Task description | Output must match the data below exactly from its first line through the line that contains "In silico complex, binder", with no other line.

[Dataset excerpts]
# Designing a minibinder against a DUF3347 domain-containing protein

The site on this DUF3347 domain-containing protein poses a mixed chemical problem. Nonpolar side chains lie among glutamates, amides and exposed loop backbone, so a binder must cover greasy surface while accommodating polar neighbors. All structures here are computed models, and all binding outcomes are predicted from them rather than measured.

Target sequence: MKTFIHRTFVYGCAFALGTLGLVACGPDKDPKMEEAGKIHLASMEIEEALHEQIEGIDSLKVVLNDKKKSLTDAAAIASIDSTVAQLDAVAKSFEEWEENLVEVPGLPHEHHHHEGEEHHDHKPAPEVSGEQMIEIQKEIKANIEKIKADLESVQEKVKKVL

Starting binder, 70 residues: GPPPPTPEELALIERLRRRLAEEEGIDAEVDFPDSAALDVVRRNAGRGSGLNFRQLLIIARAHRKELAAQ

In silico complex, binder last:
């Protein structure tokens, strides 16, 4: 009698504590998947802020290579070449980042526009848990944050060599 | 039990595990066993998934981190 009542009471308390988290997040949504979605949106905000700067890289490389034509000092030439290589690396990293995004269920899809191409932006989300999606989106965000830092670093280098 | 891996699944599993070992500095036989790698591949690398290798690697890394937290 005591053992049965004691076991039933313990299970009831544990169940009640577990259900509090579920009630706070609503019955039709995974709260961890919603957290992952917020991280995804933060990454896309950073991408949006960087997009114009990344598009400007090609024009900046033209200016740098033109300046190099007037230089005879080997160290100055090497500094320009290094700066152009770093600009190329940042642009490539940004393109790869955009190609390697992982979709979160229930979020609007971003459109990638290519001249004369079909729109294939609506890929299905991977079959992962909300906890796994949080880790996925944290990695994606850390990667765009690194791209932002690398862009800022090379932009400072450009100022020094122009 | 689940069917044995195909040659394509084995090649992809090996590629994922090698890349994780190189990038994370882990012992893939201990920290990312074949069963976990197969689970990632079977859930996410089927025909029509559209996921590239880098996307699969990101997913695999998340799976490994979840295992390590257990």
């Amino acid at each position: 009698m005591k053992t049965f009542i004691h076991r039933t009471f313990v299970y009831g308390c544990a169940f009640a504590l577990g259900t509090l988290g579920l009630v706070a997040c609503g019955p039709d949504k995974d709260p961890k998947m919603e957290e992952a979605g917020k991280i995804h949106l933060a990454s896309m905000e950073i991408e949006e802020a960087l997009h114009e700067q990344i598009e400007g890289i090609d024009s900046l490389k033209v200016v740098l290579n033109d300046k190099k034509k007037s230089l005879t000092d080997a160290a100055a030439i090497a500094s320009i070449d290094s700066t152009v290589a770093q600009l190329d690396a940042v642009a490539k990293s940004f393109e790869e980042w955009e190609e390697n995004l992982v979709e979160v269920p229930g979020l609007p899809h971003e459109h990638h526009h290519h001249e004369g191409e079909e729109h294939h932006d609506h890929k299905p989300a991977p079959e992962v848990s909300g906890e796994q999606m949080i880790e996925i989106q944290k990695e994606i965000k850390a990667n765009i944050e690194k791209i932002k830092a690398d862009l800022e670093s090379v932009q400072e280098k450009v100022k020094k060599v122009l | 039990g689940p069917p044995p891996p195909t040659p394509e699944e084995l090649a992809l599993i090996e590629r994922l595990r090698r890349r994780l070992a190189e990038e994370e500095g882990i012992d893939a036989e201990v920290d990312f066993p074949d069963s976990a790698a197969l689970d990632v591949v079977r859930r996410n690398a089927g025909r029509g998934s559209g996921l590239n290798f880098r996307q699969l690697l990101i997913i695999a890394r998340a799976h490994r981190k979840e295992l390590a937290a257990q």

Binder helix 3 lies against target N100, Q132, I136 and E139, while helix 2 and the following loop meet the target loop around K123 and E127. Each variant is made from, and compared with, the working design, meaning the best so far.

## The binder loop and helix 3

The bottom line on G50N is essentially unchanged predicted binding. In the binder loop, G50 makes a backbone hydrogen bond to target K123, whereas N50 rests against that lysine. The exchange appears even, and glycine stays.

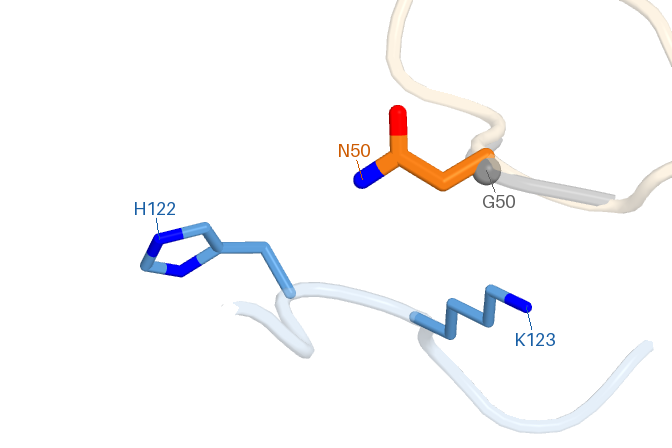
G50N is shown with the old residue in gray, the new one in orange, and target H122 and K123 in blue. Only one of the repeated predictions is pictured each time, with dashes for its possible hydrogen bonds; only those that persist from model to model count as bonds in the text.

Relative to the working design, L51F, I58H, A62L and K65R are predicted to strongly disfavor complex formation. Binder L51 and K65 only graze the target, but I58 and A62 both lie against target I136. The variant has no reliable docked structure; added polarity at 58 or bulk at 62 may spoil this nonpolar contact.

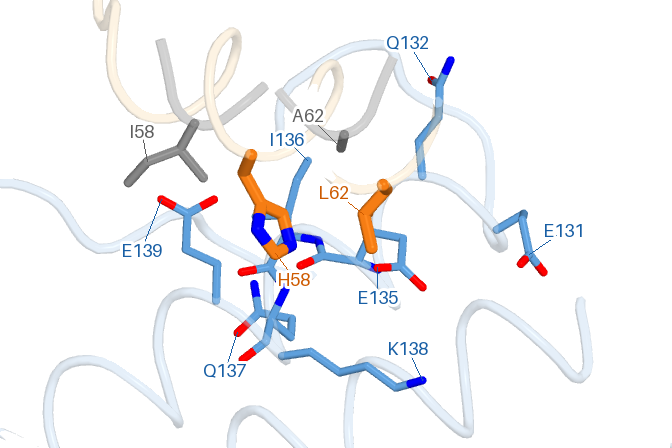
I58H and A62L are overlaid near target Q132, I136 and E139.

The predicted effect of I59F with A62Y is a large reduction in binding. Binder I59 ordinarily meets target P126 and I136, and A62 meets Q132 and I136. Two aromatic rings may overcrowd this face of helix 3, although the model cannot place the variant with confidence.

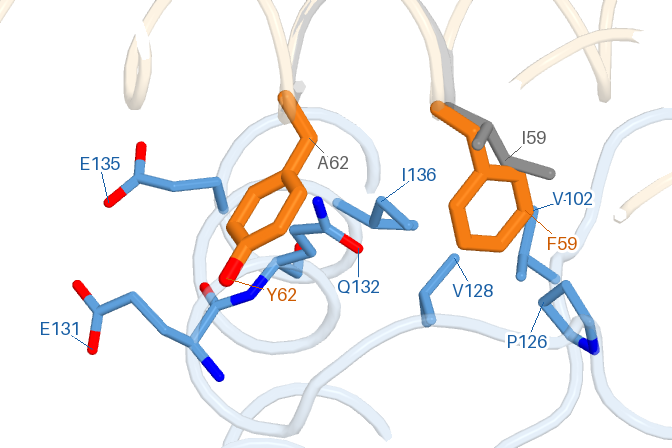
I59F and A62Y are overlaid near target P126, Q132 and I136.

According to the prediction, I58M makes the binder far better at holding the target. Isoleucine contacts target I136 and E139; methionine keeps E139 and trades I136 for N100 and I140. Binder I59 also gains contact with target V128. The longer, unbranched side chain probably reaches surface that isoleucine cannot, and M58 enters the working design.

Exercise result |
# Designing a minibinder against a DUF3347 domain-containing protein

The site on this DUF3347 domain-containing protein poses a mixed chemical problem. Nonpolar side chains lie among glutamates, amides and exposed loop backbone, so a binder must cover greasy surface while accommodating polar neighbors. All structures here are computed models, and all binding outcomes are predicted from them rather than measured.

Target sequence: MKTFIHRTFVYGCAFALGTLGLVACGPDKDPKMEEAGKIHLASMEIEEALHEQIEGIDSLKVVLNDKKKSLTDAAAIASIDSTVAQLDAVAKSFEEWEENLVEVPGLPHEHHHHEGEEHHDHKPAPEVSGEQMIEIQKEIKANIEKIKADLESVQEKVKKVL

Starting binder, 70 residues: GPPPPTPEELALIERLRRRLAEEEGIDAEVDFPDSAALDVVRRNAGRGSGLNFRQLLIIARAHRKELAAQ

In silico complex, binder last:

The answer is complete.